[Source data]
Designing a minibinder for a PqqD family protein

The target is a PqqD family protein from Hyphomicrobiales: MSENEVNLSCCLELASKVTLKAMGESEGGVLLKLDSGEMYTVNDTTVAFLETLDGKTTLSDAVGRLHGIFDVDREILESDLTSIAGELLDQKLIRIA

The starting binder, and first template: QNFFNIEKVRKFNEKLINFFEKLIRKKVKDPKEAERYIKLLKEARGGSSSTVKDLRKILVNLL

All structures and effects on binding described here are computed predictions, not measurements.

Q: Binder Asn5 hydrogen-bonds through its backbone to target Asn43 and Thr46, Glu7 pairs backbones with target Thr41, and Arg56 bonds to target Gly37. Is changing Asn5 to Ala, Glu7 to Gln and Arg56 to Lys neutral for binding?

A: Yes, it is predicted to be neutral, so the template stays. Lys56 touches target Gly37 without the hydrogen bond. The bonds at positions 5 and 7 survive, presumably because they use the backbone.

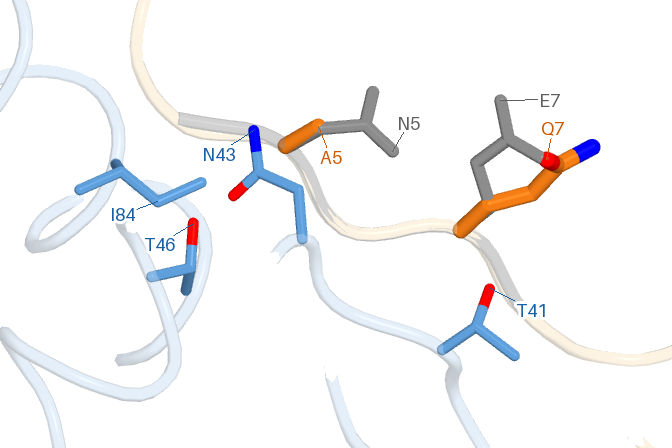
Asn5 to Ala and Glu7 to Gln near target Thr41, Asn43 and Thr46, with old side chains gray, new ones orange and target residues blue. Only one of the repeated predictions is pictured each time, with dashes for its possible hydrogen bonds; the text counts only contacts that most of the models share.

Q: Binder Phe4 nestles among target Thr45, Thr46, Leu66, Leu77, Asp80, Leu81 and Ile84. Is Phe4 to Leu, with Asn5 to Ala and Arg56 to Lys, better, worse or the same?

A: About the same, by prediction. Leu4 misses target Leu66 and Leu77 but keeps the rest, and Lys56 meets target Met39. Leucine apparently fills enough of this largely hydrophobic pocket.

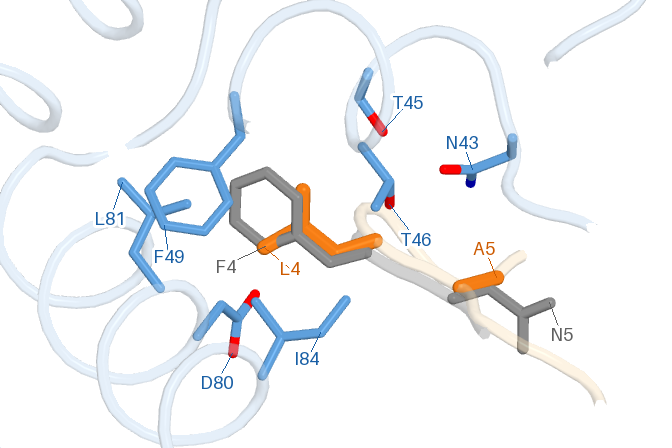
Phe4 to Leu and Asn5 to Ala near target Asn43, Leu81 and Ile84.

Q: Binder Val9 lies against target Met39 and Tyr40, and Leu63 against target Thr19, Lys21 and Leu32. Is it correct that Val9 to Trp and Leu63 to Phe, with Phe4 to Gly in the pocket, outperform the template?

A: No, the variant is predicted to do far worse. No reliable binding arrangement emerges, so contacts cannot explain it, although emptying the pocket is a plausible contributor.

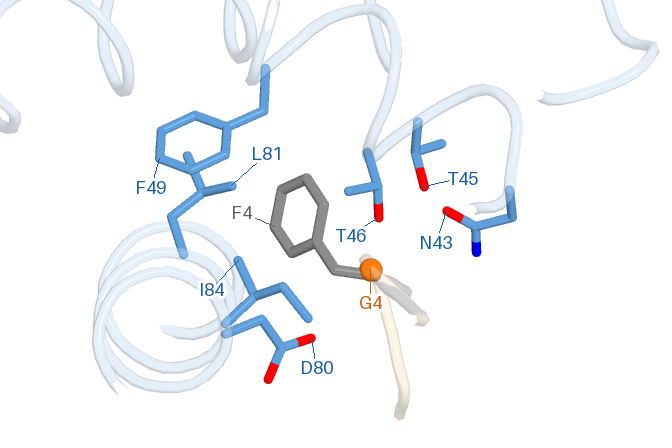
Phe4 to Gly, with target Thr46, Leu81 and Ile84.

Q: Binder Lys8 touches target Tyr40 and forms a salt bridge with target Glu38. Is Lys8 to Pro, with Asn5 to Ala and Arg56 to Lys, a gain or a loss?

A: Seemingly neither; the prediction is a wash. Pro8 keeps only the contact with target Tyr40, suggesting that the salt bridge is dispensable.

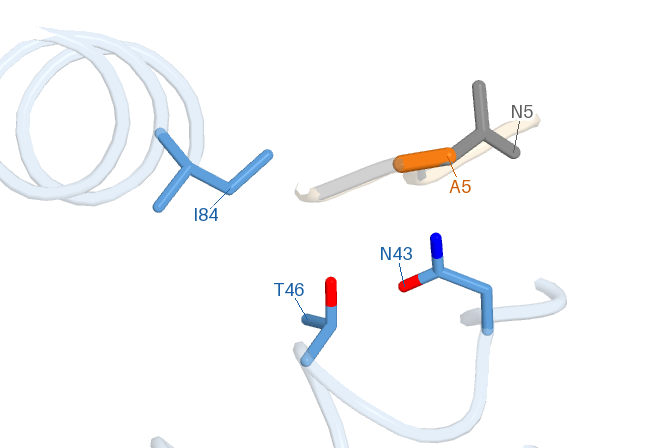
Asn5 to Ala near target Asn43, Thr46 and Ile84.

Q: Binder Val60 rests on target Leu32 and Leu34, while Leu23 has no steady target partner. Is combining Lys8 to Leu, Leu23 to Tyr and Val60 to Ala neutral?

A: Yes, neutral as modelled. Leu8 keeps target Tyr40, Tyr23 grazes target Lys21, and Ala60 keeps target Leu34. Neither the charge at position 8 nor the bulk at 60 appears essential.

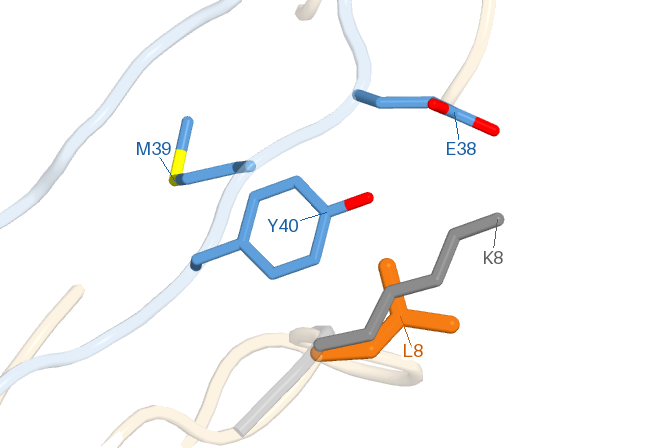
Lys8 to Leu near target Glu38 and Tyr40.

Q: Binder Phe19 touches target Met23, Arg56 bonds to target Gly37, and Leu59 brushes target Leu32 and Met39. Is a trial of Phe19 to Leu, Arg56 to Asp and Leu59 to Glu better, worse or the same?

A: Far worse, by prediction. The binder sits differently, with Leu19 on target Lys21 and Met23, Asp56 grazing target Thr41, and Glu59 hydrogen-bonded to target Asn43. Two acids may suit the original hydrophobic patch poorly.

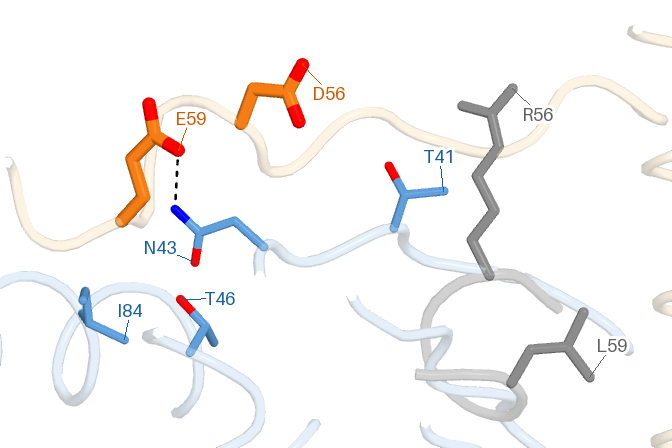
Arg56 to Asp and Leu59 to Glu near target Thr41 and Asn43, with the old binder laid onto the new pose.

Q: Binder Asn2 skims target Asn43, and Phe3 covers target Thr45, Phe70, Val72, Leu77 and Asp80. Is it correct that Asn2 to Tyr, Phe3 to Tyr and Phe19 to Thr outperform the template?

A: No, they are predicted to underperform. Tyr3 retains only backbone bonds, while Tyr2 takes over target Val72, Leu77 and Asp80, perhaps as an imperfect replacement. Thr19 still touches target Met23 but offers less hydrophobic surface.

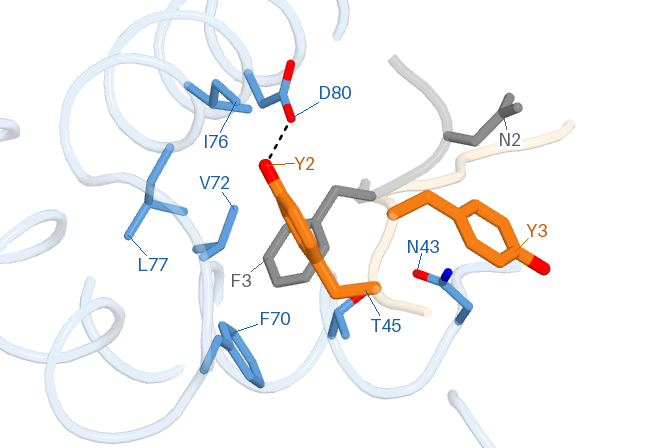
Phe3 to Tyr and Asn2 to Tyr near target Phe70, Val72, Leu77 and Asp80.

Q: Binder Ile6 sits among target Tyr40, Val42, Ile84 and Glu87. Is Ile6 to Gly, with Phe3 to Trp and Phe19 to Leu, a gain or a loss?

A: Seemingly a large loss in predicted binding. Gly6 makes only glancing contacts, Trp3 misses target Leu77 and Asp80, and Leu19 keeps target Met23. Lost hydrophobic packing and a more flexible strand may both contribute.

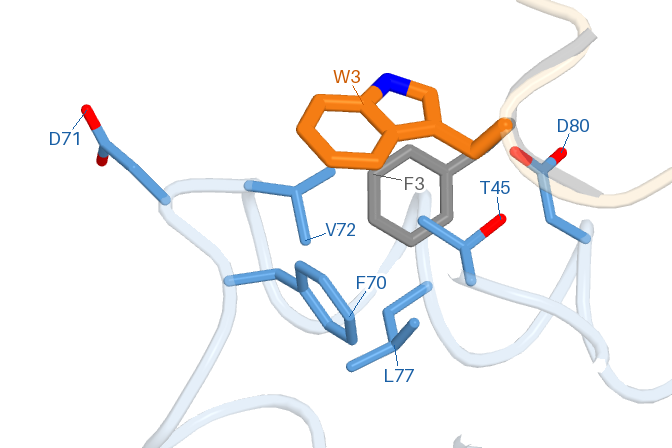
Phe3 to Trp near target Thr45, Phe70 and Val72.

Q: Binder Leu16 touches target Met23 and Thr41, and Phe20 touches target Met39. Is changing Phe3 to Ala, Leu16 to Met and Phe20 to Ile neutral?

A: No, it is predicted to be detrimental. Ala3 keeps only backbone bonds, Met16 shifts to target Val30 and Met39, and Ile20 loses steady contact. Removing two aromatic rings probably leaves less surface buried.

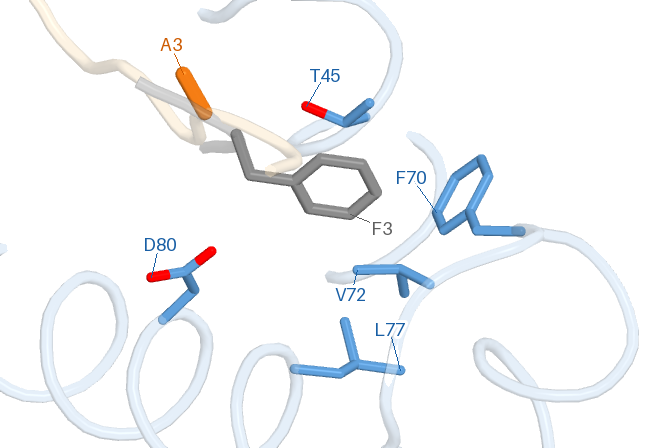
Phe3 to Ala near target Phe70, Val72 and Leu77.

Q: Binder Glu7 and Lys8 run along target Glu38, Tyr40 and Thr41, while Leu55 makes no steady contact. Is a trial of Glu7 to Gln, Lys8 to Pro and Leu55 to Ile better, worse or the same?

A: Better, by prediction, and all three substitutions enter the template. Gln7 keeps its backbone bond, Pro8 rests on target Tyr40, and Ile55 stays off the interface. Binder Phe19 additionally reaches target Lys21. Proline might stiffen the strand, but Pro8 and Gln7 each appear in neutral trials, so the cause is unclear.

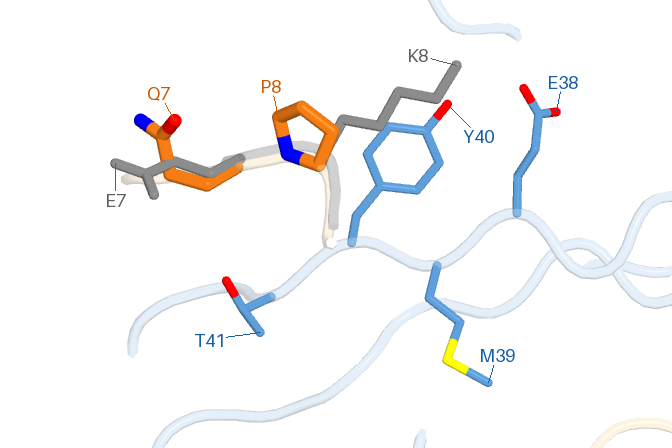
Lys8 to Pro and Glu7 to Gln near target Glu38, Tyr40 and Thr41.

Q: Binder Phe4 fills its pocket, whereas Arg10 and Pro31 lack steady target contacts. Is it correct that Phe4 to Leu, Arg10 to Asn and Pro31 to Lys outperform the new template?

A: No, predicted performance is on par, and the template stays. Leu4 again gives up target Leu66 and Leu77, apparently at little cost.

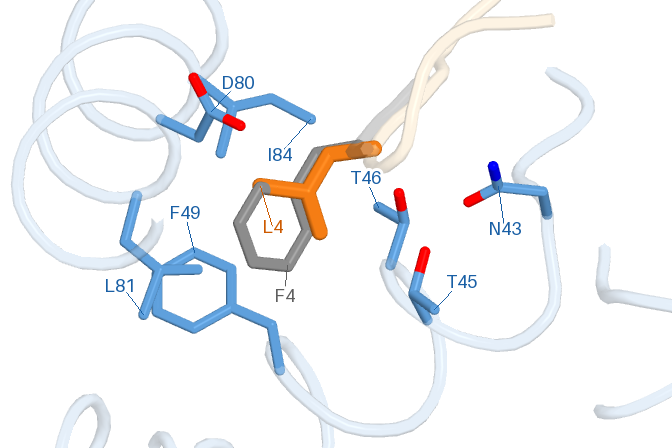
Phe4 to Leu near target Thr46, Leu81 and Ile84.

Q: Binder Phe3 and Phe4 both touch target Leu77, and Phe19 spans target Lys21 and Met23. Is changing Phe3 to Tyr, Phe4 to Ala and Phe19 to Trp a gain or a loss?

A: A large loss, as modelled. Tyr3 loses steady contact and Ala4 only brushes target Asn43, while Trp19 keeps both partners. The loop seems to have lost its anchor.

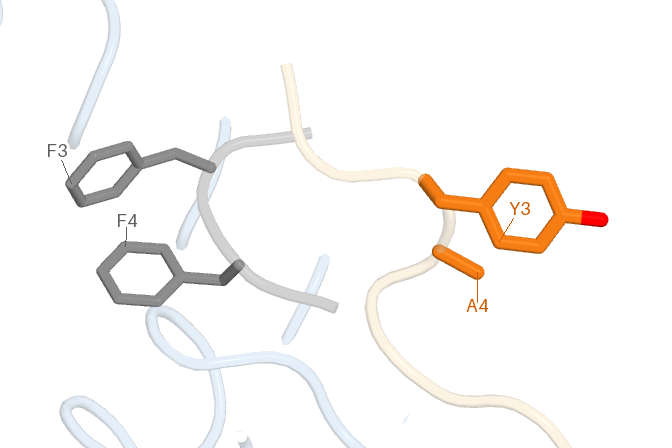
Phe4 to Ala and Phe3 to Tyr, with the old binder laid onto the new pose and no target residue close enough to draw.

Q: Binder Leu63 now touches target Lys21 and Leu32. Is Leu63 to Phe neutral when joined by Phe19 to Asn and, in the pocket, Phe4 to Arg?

■ Your goal:
Copy the entries above exactly, but only the stretch from the line containing "Q: Binder Phe19" through the line containing "Phe3 to Ala near". Keep both end lines; drop the pictures.

■ Answer for this exercise:
Q: Binder Phe19 touches target Met23, Arg56 bonds to target Gly37, and Leu59 brushes target Leu32 and Met39. Is a trial of Phe19 to Leu, Arg56 to Asp and Leu59 to Glu better, worse or the same?

A: Far worse, by prediction. The binder sits differently, with Leu19 on target Lys21 and Met23, Asp56 grazing target Thr41, and Glu59 hydrogen-bonded to target Asn43. Two acids may suit the original hydrophobic patch poorly.

Arg56 to Asp and Leu59 to Glu near target Thr41 and Asn43, with the old binder laid onto the new pose.

Q: Binder Asn2 skims target Asn43, and Phe3 covers target Thr45, Phe70, Val72, Leu77 and Asp80. Is it correct that Asn2 to Tyr, Phe3 to Tyr and Phe19 to Thr outperform the template?

A: No, they are predicted to underperform. Tyr3 retains only backbone bonds, while Tyr2 takes over target Val72, Leu77 and Asp80, perhaps as an imperfect replacement. Thr19 still touches target Met23 but offers less hydrophobic surface.

Phe3 to Tyr and Asn2 to Tyr near target Phe70, Val72, Leu77 and Asp80.

Q: Binder Ile6 sits among target Tyr40, Val42, Ile84 and Glu87. Is Ile6 to Gly, with Phe3 to Trp and Phe19 to Leu, a gain or a loss?

A: Seemingly a large loss in predicted binding. Gly6 makes only glancing contacts, Trp3 misses target Leu77 and Asp80, and Leu19 keeps target Met23. Lost hydrophobic packing and a more flexible strand may both contribute.

Phe3 to Trp near target Thr45, Phe70 and Val72.

Q: Binder Leu16 touches target Met23 and Thr41, and Phe20 touches target Met39. Is changing Phe3 to Ala, Leu16 to Met and Phe20 to Ile neutral?

A: No, it is predicted to be detrimental. Ala3 keeps only backbone bonds, Met16 shifts to target Val30 and Met39, and Ile20 loses steady contact. Removing two aromatic rings probably leaves less surface buried.

Phe3 to Ala near target Phe70, Val72 and Leu77.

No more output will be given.